A “to let” sign can be seen in the storefront office in Johannesburg’s upmarket Rosebank business hub where Africrypt’s offices were once situated.
The lawyer who claims to be representing the brothers told the BBC that theey stand by their claims that the exchange was “hacked”, which they first revealed to some clients and employees back in April. When asked why the brothers urged clients not to go to the police, the lawyer said the two young men are only 18 and 20, and don’t have a lot of life experience.
Lawyer John Oosthuizen, who represents Raees and Ameer Cajee, told the BBC the brothers “categorically denied” they had been involved in a “heist” or had absconded with funds.
“There is no foundation to the accusation and there’s no merit to those accusations,” he said.
“They maintain that it was a hack, and they were fleeced of these assets,” he added.
Asked by the BBC if the brothers had contacted the police after the alleged hack, Mr Oosthuizen said: “No.”
But he added that they were young men aged 18 and 20 with “very little life experience”.
When pressed, the lawyer said he hadn’t heard from the brothers in weeks, and didn’t know their whereabouts. Though he claimed the brothers had received “death threats” and suggested that they were in hiding. He also said Africrypt was working to prepare a dossier to demonstrate to the authorities that Africrypt had been hacked and the brothers had been the victim of theft.

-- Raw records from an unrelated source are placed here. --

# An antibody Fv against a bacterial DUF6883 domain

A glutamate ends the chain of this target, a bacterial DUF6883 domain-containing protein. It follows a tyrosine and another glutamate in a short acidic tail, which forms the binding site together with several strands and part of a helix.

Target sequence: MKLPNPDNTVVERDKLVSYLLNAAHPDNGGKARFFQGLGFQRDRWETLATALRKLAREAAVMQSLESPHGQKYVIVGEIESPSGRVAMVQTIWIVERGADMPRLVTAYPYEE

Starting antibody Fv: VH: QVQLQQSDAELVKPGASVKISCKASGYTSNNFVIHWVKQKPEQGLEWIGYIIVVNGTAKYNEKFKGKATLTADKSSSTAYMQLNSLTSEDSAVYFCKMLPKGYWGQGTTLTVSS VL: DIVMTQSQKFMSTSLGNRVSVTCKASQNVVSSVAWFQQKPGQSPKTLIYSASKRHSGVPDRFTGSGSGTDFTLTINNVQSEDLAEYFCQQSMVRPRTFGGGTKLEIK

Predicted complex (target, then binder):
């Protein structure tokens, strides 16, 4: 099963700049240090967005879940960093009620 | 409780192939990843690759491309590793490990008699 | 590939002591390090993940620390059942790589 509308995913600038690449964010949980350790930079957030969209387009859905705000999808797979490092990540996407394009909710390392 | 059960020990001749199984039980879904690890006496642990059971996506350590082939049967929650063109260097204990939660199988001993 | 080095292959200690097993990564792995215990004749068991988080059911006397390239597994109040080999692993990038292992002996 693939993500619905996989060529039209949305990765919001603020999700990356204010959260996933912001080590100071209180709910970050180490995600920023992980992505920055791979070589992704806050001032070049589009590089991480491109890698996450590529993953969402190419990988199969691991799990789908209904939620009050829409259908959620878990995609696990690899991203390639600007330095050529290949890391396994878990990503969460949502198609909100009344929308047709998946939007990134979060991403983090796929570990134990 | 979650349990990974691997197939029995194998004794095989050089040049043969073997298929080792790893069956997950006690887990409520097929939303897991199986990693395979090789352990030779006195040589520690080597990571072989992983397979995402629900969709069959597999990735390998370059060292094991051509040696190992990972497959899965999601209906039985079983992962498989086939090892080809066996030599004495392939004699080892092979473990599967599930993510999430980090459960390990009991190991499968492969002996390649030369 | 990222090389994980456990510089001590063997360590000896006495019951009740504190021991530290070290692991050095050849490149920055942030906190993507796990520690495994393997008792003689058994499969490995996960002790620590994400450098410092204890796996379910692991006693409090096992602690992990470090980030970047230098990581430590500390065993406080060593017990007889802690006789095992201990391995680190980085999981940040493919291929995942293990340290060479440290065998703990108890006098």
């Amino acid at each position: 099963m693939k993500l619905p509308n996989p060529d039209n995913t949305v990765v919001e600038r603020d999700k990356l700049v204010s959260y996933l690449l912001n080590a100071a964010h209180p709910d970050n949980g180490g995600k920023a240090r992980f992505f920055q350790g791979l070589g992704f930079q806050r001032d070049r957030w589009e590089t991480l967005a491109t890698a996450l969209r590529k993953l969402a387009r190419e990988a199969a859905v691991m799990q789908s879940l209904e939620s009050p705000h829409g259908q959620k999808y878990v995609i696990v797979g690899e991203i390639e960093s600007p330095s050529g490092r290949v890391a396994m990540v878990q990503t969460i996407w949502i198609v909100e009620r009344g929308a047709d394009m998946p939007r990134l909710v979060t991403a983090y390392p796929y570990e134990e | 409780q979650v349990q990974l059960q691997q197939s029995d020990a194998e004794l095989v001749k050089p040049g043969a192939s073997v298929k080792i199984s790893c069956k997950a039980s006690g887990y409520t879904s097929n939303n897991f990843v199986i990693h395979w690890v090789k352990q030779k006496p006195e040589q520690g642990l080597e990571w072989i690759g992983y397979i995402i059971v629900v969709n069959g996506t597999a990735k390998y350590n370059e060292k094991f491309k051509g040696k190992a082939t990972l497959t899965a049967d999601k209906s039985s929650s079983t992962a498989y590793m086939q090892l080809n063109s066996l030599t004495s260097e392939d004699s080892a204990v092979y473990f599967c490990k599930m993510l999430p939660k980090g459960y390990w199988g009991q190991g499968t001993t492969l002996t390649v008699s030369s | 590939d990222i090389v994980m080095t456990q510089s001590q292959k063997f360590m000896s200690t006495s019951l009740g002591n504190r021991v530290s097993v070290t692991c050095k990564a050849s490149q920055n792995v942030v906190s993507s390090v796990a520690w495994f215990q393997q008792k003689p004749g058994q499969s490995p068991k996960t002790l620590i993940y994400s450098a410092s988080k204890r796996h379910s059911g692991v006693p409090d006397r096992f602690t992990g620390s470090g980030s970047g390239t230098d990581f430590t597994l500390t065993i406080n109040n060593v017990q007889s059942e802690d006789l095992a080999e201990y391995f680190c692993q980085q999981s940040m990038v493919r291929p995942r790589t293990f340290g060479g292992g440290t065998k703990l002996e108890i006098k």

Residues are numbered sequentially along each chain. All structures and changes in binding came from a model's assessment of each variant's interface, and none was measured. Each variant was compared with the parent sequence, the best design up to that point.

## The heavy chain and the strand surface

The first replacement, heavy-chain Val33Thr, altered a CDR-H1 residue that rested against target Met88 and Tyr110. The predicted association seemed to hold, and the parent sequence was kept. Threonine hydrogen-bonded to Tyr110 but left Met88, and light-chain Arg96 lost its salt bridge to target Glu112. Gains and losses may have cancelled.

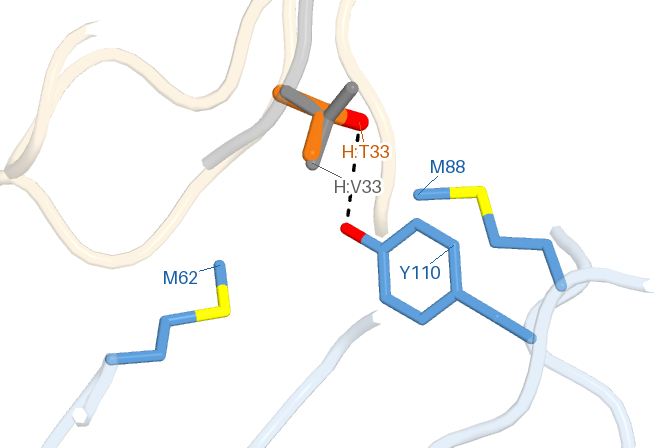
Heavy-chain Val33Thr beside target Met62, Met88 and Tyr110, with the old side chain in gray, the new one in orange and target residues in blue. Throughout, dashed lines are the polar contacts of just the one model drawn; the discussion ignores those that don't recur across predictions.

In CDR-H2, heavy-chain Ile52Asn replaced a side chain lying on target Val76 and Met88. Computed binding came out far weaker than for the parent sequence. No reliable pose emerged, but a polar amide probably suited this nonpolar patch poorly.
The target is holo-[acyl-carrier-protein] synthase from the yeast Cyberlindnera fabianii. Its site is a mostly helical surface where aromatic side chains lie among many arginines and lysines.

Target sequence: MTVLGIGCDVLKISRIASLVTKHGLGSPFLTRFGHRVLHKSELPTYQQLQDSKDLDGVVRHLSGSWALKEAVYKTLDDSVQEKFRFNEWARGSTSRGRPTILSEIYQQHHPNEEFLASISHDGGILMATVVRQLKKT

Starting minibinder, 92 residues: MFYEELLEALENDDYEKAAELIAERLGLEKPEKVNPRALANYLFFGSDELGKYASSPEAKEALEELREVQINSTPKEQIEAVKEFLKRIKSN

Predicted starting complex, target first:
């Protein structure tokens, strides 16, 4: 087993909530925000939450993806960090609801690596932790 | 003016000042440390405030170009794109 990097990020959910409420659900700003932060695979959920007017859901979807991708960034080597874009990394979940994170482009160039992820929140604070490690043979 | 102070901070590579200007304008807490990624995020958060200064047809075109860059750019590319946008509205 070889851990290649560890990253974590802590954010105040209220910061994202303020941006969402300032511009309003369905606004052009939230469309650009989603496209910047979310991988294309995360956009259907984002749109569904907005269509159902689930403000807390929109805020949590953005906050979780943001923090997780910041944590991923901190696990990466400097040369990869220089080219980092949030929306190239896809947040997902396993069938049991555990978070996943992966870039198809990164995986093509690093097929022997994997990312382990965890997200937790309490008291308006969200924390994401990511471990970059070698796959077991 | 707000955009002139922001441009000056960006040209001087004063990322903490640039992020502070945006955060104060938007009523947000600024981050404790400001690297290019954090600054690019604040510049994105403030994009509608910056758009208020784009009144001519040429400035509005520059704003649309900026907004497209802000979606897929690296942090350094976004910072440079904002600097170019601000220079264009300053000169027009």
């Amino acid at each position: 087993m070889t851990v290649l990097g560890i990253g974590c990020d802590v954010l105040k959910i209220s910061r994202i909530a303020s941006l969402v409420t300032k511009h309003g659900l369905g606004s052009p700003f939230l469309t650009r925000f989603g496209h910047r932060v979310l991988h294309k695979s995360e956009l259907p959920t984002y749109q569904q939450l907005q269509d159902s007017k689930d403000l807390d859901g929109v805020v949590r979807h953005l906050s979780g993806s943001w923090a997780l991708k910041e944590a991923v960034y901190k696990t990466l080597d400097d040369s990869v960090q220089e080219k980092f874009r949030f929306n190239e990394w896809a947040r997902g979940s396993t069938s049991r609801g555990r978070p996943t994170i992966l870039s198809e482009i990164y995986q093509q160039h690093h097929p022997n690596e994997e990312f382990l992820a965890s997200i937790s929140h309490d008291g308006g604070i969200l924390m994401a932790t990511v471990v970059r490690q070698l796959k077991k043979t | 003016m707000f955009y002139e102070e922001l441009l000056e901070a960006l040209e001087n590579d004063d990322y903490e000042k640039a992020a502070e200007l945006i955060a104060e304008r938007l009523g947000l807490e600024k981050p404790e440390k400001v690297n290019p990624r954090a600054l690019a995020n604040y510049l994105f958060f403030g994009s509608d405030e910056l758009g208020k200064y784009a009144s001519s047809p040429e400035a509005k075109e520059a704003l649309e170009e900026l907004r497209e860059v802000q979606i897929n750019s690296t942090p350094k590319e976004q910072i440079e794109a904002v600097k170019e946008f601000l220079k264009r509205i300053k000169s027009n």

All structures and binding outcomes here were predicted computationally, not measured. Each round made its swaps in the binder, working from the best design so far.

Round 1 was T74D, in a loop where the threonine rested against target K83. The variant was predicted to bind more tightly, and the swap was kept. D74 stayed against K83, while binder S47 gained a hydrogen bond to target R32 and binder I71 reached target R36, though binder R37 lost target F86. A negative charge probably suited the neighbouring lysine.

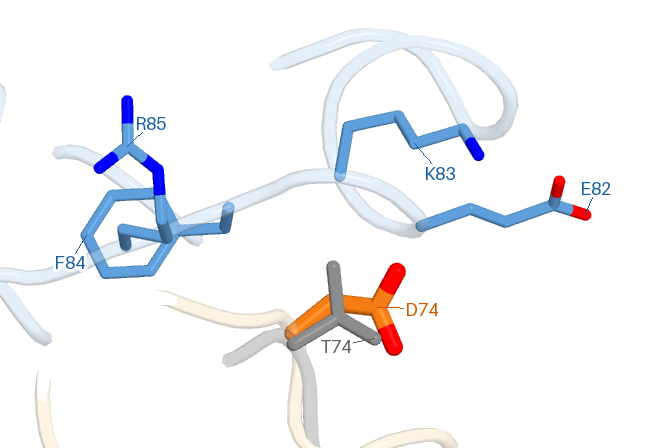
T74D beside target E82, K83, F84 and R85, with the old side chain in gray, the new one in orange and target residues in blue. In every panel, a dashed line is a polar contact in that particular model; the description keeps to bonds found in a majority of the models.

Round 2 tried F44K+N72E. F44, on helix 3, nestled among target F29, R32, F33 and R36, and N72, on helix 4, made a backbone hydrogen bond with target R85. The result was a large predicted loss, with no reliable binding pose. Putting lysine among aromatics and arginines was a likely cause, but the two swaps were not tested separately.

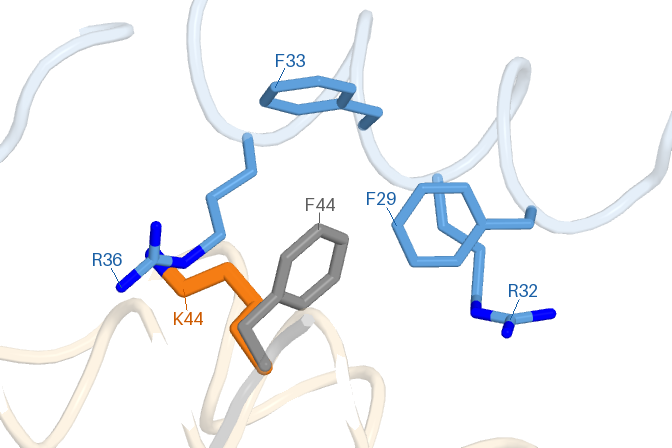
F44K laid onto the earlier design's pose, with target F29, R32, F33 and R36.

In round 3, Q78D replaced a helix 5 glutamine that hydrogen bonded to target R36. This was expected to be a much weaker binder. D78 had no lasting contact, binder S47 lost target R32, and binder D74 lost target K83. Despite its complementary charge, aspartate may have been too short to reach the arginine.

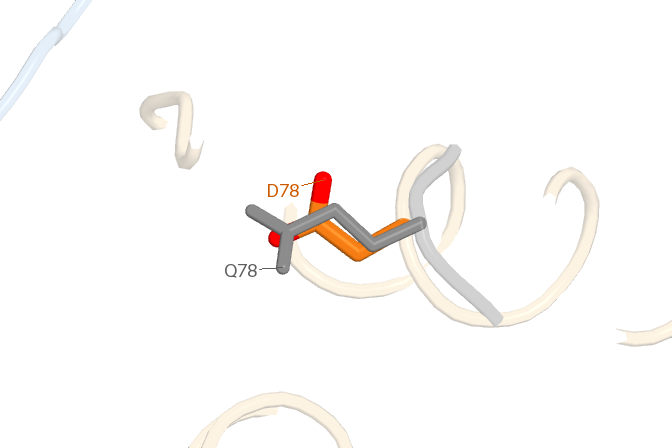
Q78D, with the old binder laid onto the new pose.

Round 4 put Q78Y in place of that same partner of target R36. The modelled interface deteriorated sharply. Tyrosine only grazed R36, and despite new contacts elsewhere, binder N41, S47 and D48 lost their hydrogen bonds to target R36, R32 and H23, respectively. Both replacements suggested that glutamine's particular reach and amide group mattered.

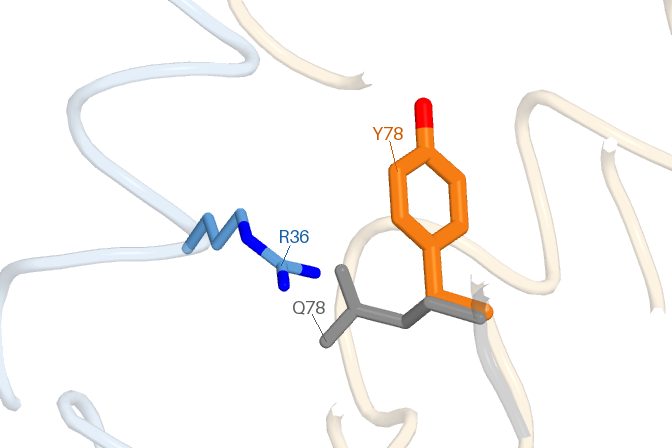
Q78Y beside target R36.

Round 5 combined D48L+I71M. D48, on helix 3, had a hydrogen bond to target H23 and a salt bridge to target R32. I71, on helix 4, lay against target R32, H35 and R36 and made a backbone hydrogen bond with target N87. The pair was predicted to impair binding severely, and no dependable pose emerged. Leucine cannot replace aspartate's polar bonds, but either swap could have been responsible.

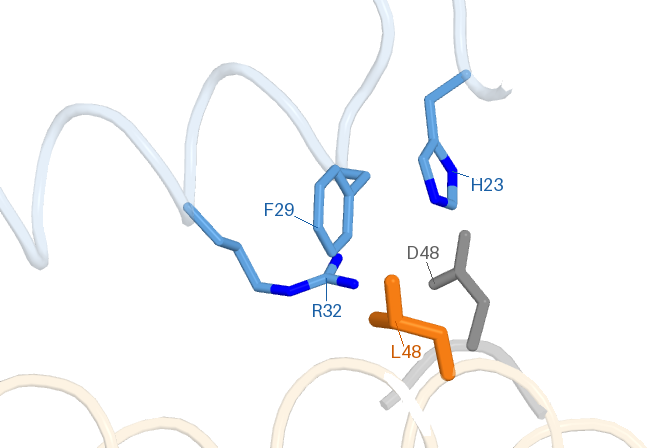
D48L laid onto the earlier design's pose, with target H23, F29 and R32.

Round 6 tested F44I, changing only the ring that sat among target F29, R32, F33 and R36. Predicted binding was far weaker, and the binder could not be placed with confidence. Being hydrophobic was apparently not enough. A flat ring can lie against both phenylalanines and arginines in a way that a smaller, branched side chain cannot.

Their lawyer also said the brothers would cooperate if contacted by investigators, though he said they hadn’t yet been contacted (perhaps because nobody, not even the police, it seems, knows where they are).
Attorney Gerhard Botha, who’s working on the firm’s liquidation case and representing many of the Africrypt clients who were fleeced out of their money, said some of his clients last reported contact with the brothers in May.
The brothers’ cousin, Zakira Laher, told Bloomberg that she hasn’t spoke to either of them since April, when Africrypt closed down following the brothers’ revelation of the alleged hack that had drained its crypto. While the 31-year-old Laher said she briefly worked for the brothers, her role was mostly providing legal advice and doing some administrative work. She did mention that the brothers preferred a “nice lifestyle” filled with luxury cars and traveling – habits acquired following their early success with crypto.
The Cajee brothers have until July 19 to reply to proceedings at the Johannesburg High Court. According to BBG, Africrypt investor marketing materials paint Raees Cajee, the younger brother, as a prodigy. He was first introduced to Bitcoin in 2009 and started a business when he was 13 years old, it said. Africrypt invested capital “in a variety of crypto currencies which the parties have verbally discussed and understood.” In a statement from one investor, they claimed that the brothers promised a five-fold return to its investors.
The FCA, the UK’s main market regulator, said it’s hands are tied, and it has no jurisdiction to investigate the collapse of Africrypt.